Tumors located in the upper quadrants in small- and medium-volume breasts with a small ptosis degree can be operated with the “round block” technique. Tumors located in the lower quadrants can be operated with Lejour or Pitanguy technique or similar reduction mammoplasty techniques depending on the volume and degree of breast ptosis. Large breasts with severe ptosis and/or with tumors located in the upper quadrants can be operated with breast reductions based on the lower pedicles. However, more advanced glandular remodeling or even the use of autologous tissues or prostheses to avoid major deformities is sometimes necessary. Basically, mastering three techniques—upper pedicle, lower pedicle, and round block—allows the remodeling of more than 90% of cases of BCS.

Concerning mastectomies with preservation of the skin or NAC , immediate reconstruction and contralateral remodeling at the same time also represent an important technical advance and follow the same OP principles. The breasts can be reconstructed with expanders and prostheses or with autologous tissue.

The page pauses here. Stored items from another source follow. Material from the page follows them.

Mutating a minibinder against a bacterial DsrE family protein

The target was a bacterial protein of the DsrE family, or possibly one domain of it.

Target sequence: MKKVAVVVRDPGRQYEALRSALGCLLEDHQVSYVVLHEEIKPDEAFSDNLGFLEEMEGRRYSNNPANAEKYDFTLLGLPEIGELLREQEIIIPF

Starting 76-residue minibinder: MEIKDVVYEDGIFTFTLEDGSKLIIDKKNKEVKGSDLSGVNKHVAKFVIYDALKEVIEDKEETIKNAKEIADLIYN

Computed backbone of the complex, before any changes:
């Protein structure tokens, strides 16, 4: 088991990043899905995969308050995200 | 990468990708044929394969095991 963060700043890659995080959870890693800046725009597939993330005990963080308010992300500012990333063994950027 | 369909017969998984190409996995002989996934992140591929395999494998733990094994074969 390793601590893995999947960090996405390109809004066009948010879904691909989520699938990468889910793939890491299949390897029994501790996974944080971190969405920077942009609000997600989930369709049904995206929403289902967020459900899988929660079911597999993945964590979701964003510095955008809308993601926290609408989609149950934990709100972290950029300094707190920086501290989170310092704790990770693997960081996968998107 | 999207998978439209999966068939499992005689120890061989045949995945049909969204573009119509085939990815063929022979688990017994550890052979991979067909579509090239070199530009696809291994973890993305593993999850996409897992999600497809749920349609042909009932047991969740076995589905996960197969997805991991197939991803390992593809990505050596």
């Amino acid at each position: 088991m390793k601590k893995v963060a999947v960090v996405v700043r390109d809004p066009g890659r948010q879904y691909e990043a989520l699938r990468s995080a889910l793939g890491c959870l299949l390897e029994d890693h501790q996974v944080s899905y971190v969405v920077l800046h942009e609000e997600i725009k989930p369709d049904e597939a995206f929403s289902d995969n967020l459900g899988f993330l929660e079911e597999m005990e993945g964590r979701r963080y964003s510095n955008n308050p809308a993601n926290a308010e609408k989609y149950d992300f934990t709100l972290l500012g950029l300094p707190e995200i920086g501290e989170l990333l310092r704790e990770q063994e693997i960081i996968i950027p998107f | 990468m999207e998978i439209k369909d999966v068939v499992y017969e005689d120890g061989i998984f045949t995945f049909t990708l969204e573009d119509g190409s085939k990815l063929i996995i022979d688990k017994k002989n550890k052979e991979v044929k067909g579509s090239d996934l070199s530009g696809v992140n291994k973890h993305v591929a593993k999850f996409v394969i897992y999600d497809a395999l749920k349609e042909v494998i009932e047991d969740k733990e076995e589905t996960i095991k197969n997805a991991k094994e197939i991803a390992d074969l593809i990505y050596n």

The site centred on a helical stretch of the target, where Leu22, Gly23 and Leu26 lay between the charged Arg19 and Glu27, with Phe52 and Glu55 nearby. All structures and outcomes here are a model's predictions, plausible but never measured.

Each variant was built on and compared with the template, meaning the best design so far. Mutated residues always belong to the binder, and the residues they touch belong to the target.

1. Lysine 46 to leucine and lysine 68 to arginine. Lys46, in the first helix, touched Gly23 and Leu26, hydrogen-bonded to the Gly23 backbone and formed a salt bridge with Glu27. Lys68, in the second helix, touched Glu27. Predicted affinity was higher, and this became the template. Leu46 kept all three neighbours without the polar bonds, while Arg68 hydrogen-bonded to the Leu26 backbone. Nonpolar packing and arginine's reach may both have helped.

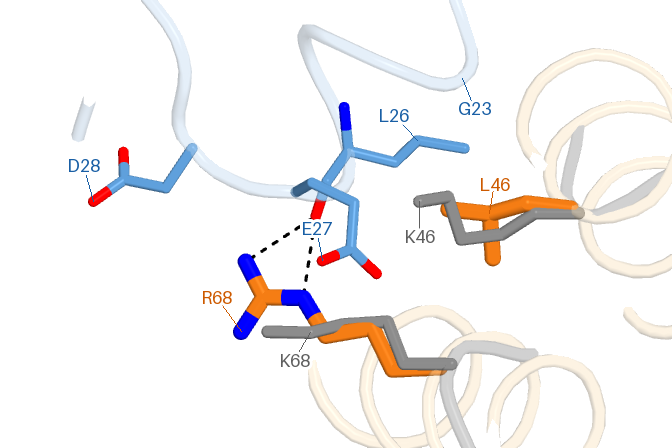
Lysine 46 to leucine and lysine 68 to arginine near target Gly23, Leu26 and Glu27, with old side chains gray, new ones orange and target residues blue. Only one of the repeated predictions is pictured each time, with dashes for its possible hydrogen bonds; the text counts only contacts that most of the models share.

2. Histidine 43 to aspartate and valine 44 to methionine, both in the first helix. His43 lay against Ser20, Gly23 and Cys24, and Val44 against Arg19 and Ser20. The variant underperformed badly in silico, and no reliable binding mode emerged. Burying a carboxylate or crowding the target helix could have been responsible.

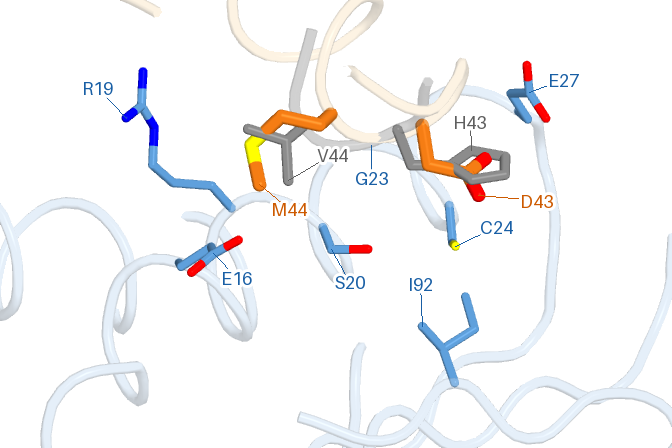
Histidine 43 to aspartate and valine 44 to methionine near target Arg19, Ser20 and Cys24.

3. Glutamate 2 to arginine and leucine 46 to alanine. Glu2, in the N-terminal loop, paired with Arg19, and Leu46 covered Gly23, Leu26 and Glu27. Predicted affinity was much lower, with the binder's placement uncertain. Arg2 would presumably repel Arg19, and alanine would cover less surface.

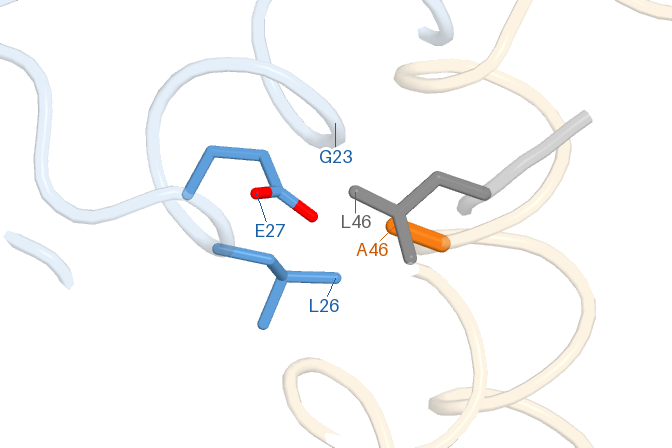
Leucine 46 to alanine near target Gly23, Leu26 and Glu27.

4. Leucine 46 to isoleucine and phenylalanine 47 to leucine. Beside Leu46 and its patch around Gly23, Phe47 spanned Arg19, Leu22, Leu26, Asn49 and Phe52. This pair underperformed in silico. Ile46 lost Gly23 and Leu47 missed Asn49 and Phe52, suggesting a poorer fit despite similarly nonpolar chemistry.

Influence on Oncologic Treatment

The basilar study that established OP draws attention not only to its cosmetic benefits, but mainly to the surgical margins in this procedure. At the Institute Curie, Paris, Clough et al. [1] studied 101 patients operated by means of OP techniques between 1985 and 1999. The average tumor-resected breast tissue weight was 222 g (four times as much as in a classic quadrantectomy). In 90 patients, the margins were free, and in 11 patients they were positive. The mean follow-up was 3.8 years and the local recurrence rate was 9.4%. Overall survival in this group of patients was 95.7% and metastasis-free survival was 82.8%. Aesthetic results were considered favorable in most cases. The study was able to bring important elements for discussion in the scientific community and proved the capacity of this type of surgery to allow more extensive breast resections.

Two other studies at the European Institute of Oncology in Milan have demonstrated the oncological safety of OP. The first one, a prospective study, compared the quadrantectomy margins with the OP margins and found a higher negative margin index in OP, thus confirming previous data in non-comparative studies. The second one, a retrospective cohort, sought to assess late oncologic outcomes. In the period between 1994 and 1999, 148 patients with tumors T1 to T3 underwent this type of surgery. The mean follow-up of these patients was 74 months and showed a lower-than-expected local recurrence rate in conventional CS. There was no local recurrence in patients in the carcinoma in situ and the pT1 carcinoma groups. Recent meta-analysis also showed lower rates of reoperation with OP compared to BCS.

There are well-established indications for OP in BCS. The main one is for patients with gigantism, where the results of mastectomy with preservation of the skin or the NAC are usually unsatisfactory and the OP can also favor radiotherapeutic planning.

Therefore, besides allowing for aesthetic improvement, OP can also reduce reoperations with damaged margins in the BCS. Breast reduction also improves local conditions for radiotherapy planning in bulky breasts, or it even allows BCS in patients with small breasts or in cases of tumors located in regions at risk for obtaining a satisfactory aesthetic result and in multifocal and multicentric tumors. This advance definitively modified the view that the concern with aesthetics could impair the oncological result, or vice- versa. And with that, the a esthetic results in both BCS and mastectomy have improved significantly in recent years.